In McNamee v. Oickle, 2020 ONSC 5078, the plaintiffs received $5,000 following a jury trial arising from a motor vehicle accident. Prior to trial, the defendant had offered a total of $350,000 plus costs. The plaintiffs had offered $900,000 plus costs. Justice Beaudoin described the result “as a crushing and complete loss to the plaintiffs”.
Rule 49.10(2) of the Rules of Civil Procedure states that, when a defendant beats its formal offer to settle, the plaintiff is entitled to partial indemnity costs to the date of the offer and the defendant is entitled to partial indemnity costs from the date of the offer, unless the court orders otherwise.
The plaintiffs sought costs of approximately $350,000 up to the date of the defendant’s offer. The defendant sought costs of approximately $212,000 from the date of the offer.

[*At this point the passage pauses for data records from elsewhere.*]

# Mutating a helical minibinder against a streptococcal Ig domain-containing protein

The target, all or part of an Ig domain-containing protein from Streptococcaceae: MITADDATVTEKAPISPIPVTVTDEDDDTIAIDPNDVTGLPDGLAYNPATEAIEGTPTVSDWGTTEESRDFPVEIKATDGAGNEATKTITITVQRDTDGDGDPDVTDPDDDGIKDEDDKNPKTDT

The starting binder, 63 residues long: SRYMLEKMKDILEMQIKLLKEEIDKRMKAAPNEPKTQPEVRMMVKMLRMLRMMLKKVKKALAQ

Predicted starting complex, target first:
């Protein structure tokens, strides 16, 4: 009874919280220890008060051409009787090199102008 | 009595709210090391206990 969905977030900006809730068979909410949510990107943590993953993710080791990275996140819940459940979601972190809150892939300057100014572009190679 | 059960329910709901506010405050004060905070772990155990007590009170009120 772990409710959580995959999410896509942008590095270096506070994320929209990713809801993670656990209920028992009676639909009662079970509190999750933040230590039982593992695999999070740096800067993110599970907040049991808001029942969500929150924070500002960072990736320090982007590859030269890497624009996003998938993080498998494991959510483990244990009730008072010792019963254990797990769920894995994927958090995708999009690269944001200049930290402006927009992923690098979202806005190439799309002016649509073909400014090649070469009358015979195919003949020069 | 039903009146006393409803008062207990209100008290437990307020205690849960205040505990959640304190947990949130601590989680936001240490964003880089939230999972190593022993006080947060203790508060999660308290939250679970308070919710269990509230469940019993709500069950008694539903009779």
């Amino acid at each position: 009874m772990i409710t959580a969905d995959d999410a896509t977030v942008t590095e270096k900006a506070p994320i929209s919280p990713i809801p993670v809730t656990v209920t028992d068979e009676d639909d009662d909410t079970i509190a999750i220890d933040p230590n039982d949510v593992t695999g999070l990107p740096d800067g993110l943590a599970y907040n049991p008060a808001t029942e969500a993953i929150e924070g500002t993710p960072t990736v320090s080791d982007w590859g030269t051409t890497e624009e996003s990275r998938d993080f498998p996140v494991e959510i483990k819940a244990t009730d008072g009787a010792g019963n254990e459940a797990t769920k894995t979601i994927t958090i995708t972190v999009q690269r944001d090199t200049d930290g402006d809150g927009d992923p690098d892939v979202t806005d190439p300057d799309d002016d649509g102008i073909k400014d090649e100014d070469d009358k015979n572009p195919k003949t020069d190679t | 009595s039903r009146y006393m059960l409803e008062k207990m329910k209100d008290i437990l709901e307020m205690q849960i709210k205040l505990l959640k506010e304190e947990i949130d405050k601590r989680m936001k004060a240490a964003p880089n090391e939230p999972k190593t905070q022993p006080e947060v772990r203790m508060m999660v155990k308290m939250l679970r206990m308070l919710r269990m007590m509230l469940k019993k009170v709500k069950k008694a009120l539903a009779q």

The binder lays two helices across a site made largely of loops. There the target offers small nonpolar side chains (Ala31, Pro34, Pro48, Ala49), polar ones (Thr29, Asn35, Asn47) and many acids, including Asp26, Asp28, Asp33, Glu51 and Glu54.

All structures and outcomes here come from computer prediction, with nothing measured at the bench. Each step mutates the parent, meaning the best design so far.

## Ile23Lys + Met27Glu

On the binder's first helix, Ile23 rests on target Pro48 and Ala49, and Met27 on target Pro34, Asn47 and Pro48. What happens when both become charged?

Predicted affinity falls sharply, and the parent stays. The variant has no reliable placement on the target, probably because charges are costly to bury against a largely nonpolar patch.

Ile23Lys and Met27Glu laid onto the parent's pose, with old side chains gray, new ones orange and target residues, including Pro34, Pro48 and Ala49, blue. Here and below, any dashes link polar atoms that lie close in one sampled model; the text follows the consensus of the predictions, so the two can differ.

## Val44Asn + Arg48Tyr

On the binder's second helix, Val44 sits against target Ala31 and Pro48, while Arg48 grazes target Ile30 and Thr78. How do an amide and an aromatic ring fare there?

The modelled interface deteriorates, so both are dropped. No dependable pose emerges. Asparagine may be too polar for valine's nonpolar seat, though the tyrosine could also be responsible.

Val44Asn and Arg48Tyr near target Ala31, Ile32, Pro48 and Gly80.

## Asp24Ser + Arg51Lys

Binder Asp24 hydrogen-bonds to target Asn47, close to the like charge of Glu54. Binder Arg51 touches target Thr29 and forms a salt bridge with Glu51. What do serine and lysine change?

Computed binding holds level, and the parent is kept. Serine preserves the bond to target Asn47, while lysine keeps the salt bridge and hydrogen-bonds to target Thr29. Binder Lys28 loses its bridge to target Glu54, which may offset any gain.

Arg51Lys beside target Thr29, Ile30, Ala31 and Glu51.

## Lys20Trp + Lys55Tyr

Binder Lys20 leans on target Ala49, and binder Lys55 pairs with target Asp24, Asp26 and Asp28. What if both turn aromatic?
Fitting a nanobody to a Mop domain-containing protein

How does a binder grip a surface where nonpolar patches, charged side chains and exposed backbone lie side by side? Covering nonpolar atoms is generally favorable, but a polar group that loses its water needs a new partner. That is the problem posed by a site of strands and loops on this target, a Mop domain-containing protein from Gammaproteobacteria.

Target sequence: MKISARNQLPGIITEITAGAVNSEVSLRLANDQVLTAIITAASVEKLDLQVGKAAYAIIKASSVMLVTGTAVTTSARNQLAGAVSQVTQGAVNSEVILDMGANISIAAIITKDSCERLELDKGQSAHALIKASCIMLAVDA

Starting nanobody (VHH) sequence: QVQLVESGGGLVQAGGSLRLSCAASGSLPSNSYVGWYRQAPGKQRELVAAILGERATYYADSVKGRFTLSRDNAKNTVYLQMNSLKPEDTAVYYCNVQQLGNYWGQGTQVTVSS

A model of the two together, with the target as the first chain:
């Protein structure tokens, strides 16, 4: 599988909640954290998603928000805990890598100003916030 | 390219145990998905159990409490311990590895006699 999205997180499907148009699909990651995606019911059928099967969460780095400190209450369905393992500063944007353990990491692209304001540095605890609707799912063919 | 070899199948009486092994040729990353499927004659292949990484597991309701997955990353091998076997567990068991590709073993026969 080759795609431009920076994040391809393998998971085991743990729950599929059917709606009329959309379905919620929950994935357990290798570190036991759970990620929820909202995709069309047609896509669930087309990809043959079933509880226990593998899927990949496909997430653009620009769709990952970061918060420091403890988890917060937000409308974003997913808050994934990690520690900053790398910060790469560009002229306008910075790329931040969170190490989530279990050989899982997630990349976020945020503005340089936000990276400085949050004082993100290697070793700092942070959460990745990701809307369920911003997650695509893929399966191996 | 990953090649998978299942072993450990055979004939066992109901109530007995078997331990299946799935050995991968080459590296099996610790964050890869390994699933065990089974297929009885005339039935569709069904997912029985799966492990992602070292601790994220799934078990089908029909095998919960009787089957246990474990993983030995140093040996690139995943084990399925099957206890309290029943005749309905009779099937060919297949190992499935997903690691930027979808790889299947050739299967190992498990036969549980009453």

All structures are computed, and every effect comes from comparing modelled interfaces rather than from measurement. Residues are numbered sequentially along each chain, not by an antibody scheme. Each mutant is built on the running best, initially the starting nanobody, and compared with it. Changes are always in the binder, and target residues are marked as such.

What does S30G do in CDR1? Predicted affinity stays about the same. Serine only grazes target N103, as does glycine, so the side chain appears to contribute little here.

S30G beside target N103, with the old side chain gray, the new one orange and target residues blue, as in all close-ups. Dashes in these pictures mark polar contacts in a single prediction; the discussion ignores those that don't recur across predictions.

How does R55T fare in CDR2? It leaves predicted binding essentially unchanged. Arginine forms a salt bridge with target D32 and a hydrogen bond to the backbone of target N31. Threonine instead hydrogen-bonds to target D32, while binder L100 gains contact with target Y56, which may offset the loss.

Justice Beaudoin noted that costs are discretionary. The ultimate objective is fairness to the parties.
In examining whether the costs sought by the plaintiffs were reasonable, Justice Beaudoin noted that the amount recovered is one element of the proportionality analysis.
The Court of Appeal’s decision in Elbakhiet v. Palmer, 2014 ONCA 544 was cited, where the Court of Appeal stated: “The amounts claimed and the amounts recovered were completely different. Rule 57.01 required those facts to be taken into consideration, not discounted because the trial judge believed the case was worth potentially more”.
Justice Beaudoin indicated: “I conclude that this defendant is entitled to a level of indemnity for beating its offer by a very wide margin. I am aware that this was a devastating loss to the plaintiffs. They nevertheless pursued an aggressive litigation strategy that failed miserably”.
The plaintiffs’ costs were fixed at $100,000 all-inclusive and the defendant’s costs were fixed at $200,000 all-inclusive. Therefore, the defendant received a net costs award of $100,000.